离开了湖水,窒息感慢慢褪去,谢洵仍控制不住的手抖,然后被孟棠安牵住,十指相扣:“好受点了吗?”
谢洵缓了半天,漫不经心的笑了:“恐怕不行,先抱一天看看吧。”
“你不逞强会死吗?”
这下她也没有心情游湖了,带谢洵找小居阁楼。
…
林家一百五十多口人在衙役的押送下,向南行进,昼夜兼行,即将来到了北燕国的荒芜之地——邬远。

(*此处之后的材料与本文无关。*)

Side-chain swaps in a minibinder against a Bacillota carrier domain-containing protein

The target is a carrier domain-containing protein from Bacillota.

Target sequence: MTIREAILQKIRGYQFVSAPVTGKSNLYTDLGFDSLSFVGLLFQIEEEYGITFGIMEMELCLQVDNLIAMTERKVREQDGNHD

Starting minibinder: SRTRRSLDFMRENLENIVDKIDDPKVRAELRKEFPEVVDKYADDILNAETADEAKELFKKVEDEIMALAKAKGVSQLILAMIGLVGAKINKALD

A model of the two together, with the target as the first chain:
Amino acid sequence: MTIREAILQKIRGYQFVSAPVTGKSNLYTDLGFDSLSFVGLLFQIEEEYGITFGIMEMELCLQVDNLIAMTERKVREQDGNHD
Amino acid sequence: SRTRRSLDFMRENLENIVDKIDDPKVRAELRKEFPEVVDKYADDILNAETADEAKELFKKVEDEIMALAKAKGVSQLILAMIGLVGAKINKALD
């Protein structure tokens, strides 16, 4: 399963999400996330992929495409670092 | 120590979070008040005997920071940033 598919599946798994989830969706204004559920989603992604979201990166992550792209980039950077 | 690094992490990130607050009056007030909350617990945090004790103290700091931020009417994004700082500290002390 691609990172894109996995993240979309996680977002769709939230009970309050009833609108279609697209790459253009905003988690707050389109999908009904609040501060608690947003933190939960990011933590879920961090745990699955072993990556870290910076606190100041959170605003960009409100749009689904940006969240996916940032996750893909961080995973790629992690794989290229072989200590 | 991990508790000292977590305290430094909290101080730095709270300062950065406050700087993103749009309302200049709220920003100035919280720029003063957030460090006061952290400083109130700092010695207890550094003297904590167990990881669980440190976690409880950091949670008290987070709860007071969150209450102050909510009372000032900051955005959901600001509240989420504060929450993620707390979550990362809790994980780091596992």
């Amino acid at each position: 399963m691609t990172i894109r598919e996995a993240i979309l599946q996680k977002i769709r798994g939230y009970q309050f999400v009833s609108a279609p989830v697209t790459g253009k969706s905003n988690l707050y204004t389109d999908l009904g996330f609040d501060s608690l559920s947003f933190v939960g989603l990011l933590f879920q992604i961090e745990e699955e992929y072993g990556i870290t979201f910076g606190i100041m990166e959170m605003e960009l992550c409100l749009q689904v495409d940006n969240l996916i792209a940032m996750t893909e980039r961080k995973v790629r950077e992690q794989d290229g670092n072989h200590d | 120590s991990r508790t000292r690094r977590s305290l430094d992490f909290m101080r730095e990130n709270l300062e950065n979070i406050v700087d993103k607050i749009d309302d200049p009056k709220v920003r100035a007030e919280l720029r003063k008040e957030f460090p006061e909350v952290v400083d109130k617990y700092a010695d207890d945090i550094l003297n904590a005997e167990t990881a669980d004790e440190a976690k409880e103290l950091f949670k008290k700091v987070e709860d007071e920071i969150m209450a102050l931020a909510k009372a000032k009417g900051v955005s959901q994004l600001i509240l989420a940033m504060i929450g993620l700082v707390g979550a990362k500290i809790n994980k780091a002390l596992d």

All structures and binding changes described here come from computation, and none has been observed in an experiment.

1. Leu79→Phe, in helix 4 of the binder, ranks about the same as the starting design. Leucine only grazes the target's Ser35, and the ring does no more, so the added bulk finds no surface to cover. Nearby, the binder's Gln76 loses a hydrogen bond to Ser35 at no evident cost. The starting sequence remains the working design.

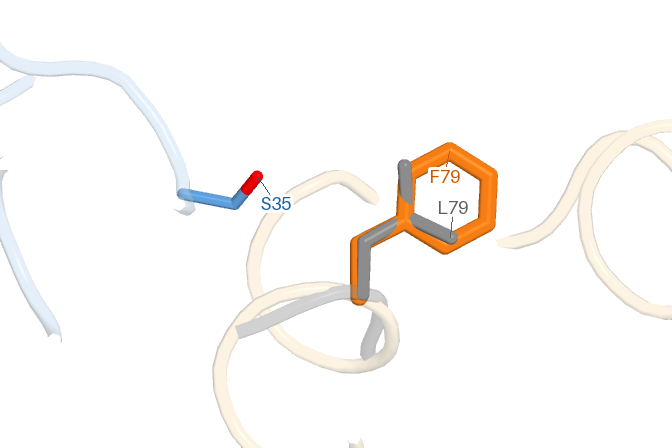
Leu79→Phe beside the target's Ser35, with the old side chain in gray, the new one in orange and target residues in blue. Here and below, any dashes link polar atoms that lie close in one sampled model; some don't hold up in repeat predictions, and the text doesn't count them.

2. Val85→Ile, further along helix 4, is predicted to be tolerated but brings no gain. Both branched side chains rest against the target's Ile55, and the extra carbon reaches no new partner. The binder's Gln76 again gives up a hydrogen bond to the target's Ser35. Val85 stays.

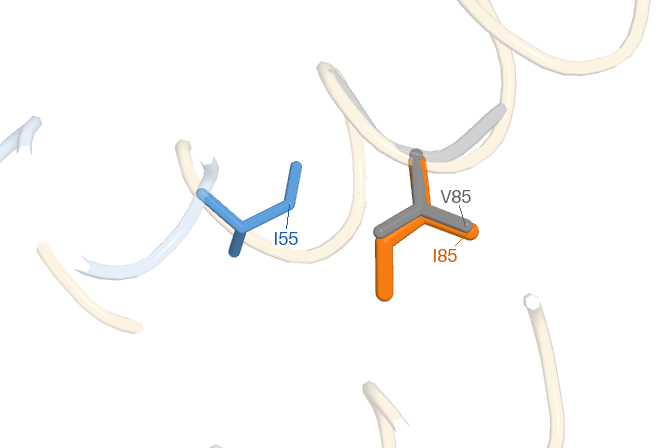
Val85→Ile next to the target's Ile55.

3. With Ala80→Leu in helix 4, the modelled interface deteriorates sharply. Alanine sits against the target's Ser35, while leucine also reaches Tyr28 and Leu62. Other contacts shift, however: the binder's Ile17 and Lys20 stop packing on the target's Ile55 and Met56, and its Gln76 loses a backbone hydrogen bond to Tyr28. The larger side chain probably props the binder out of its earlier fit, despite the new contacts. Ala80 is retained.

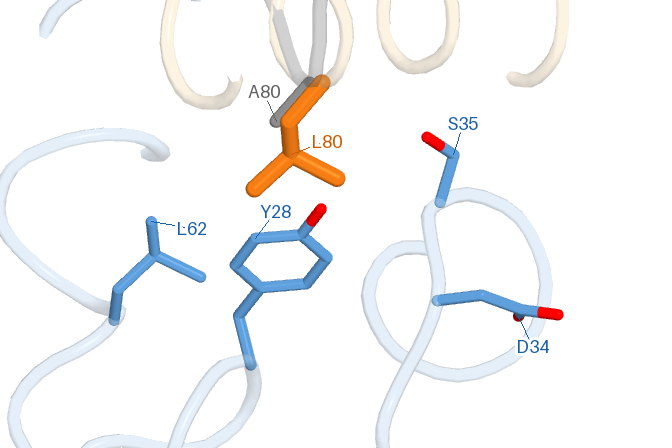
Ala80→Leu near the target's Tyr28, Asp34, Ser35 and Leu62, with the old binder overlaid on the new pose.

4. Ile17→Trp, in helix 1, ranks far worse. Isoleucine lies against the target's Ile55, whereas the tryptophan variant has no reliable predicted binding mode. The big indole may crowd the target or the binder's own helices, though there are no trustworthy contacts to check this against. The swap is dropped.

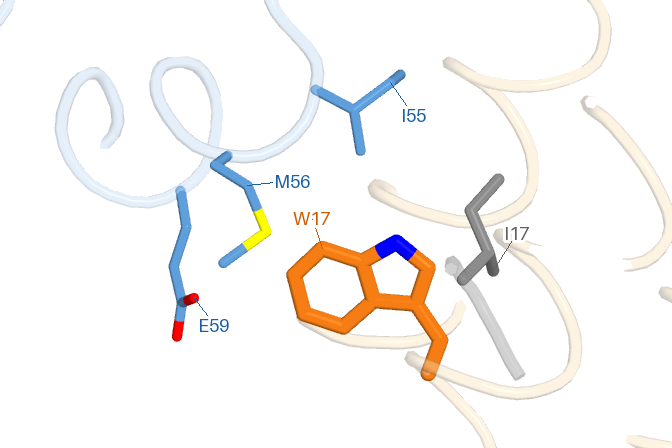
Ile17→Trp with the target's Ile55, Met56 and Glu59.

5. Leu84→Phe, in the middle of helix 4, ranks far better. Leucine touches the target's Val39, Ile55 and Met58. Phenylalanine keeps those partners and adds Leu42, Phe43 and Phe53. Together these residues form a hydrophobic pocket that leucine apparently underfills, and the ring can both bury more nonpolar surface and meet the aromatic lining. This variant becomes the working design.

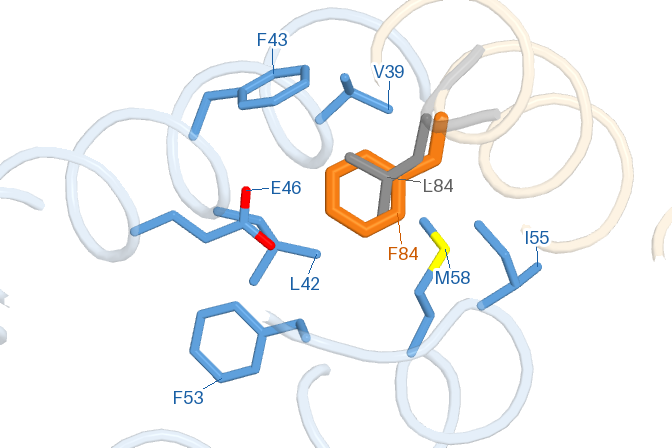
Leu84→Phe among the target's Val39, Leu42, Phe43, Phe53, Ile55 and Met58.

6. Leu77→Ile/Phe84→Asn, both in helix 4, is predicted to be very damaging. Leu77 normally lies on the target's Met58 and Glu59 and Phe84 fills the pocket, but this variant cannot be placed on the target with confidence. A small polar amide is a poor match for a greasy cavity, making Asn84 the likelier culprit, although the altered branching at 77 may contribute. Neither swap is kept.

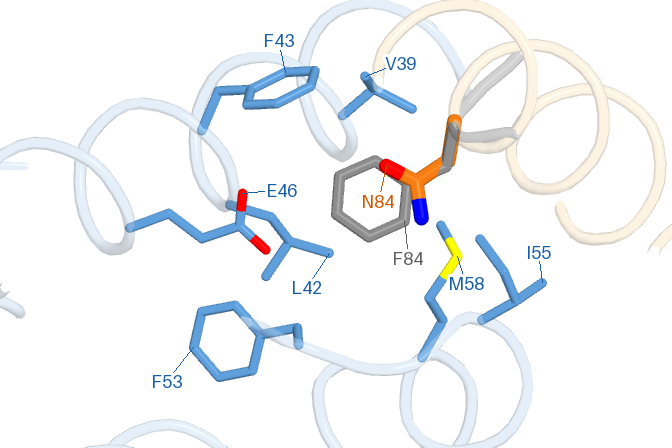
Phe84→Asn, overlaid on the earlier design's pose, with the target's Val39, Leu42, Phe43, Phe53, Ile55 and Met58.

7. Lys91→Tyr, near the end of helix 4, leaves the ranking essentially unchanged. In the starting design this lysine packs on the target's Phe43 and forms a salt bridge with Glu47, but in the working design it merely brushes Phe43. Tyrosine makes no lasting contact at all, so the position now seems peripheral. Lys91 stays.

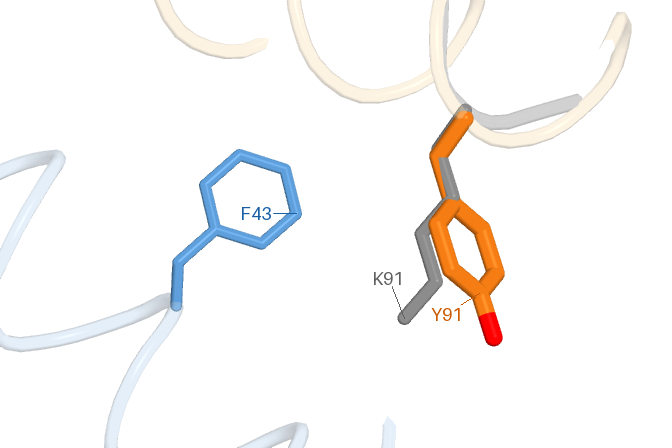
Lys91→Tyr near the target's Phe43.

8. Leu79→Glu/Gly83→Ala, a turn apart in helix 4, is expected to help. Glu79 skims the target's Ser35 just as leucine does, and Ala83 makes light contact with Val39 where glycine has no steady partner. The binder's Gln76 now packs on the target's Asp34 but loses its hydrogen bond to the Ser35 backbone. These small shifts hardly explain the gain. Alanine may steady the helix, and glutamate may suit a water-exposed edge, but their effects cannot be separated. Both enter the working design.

后面突然响起马蹄声,是一支队伍,听声音队伍里不下五十人!
看守的士兵都没在意,驱赶着林家人继续前行。
“还以为自己是高门大户啊?”
“不过就是一群犯人,赶紧滚!”
“磨蹭什么!”
林正源听着他们的呵斥,唇畔笑意愈发让人毛骨悚然。
邬远地处偏远山区,土地贫瘠,大部分被大片沙石大山占据,是燕国流放犯人的据点。
这里也和南凉接壤。
行走的队伍里老弱妇孺占据一半,所以前进的速度比较缓慢。
飞来横祸,林家人一路上不停的哭泣,就连林母也不曾幸免,唯有林正源气定神闲。
那马队飞跑的速度很快,一会儿就已经近在眼前。
道路不是很宽,但也足够马队行驶过去。
没想到马队忽然冲进去行走的队伍中——
一时间人躲马匹四散奔逃!
场面混乱不堪,尖叫声不停。
众衙役也跑到路边,骂骂咧咧的:“骑马不看人,你们瞎子吗!”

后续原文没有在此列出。